His poem “Death of a Naturalist” achieves just that.
“The cold smell of potato mould, the squelch and slap
Of soggy peat, the curt cuts of an edge
Through living roots awaken in my head.
But I've no spade to follow men like them.
Between my finger and my thumb
The squat pen rests.
I'll dig with it.”
6. “Riders to the Sea” by J.M. Synge
Synge went west to chronicle rural Ireland in the early part of the 20th century. His classic of course is “Playboy of the Western World,” but his greatest play is the one-act “Riders to the Sea.”
(Maurya is keening the loss of her loved ones to the savage sea.)
“They're all gone now, and there isn't anything more the sea can do to me.... I'll have no call now to be up crying and praying when the wind breaks from the south, and you can hear the surf is in the east, and the surf is in the west, making a great stir with the two noises, and they hitting one on the other. I'll have no call now to be going down and getting Holy Water in the dark nights after Samhain, and I won't care what way the sea is when the other women will be keening.”
7. “The Country Girls” by Edna O’Brien
A powerful voice for Irish women for modernity, for exposing the dark secrets that lay hidden under the smooth Irish surface in the 1950s and 1960s. O’Brien’s heroines in “The Country Girl” talked about sex, love and longing –and she was banned because of it.

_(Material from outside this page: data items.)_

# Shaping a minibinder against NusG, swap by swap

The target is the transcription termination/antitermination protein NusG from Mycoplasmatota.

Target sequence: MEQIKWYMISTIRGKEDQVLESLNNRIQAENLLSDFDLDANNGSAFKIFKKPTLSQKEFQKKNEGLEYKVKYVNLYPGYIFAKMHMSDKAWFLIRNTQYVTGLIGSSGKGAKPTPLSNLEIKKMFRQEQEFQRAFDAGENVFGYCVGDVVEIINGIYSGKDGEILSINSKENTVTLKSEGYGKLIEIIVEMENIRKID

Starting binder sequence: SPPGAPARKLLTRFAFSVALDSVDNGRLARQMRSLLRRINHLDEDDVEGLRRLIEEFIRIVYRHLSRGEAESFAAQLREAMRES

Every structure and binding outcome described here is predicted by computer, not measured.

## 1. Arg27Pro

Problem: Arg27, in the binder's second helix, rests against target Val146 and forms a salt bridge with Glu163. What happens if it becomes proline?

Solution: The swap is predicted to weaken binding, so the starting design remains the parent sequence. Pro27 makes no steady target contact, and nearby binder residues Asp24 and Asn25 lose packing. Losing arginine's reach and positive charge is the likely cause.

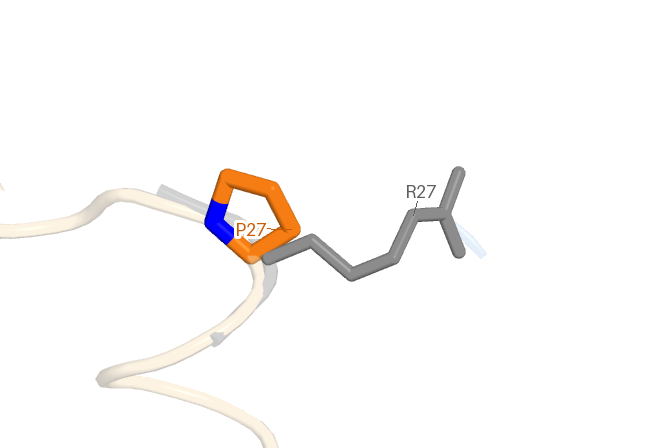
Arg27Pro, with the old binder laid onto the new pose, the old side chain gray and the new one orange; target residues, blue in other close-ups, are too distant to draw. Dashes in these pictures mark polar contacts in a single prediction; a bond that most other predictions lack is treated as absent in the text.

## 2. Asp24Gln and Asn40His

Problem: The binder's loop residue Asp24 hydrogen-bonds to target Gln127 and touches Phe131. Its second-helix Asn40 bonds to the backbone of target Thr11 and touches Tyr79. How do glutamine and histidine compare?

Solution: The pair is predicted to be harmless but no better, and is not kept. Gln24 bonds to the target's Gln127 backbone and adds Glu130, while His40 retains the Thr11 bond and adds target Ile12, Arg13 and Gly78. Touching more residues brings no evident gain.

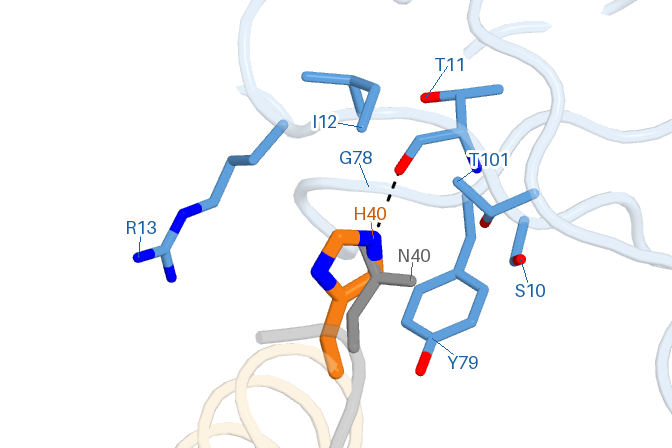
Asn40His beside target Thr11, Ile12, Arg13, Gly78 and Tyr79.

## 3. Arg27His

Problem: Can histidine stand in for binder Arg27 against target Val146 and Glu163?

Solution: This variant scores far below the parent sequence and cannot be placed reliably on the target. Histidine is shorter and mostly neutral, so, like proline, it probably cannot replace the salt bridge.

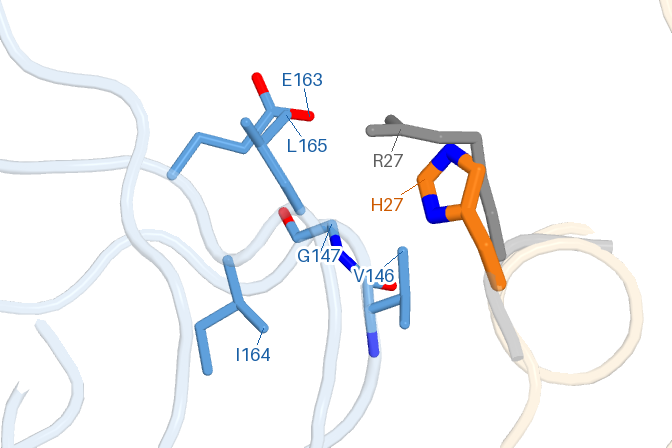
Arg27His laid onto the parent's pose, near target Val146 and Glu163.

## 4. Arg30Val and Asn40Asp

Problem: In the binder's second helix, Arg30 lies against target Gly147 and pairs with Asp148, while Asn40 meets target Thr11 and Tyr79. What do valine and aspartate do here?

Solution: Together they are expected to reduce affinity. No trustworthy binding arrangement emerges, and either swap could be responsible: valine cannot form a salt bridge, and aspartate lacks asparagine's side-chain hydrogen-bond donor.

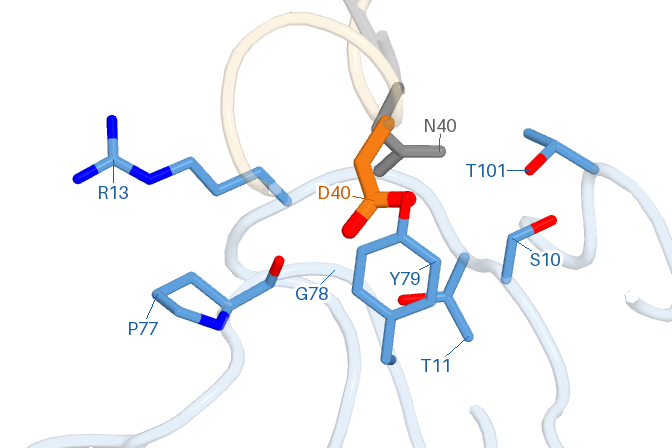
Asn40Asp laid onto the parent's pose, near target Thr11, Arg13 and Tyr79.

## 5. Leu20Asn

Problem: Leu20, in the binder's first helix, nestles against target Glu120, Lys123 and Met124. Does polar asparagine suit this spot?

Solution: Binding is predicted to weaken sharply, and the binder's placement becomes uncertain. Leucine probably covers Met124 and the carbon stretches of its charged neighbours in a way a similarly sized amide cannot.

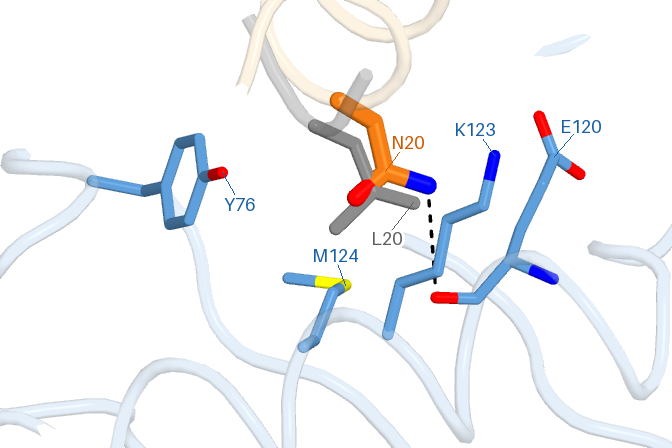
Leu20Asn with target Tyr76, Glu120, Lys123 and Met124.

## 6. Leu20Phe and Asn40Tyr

“Will you fit on the brassiere, Miss Brady?" the shopgirl asked.
Pale, First Communion voice; pale, pure, rosary-bead hands held the flimsy, black, sinful garment between her fingers, and her fingers were ashamed.
"No. Just measure me," I said. She took a measuring tape out of her overall pocket, and I raised my arms while she measured me. The black underwear was Baba's idea. She said that we wouldn't have to wash it so often, and that it was useful if we ever had a street accident, or if men were trying to strip us in the backs of cars. Baba thought of all these things. I got black nylons, too. I read somewhere that they were "literary" and I had written one or two poems since I came to Dublin. I read them to baba and she said they were nothing to the ones on mortuary cards.
"Good night, Miss Brady, happy Easter," the First Communion voice said to me, and I wished her the same.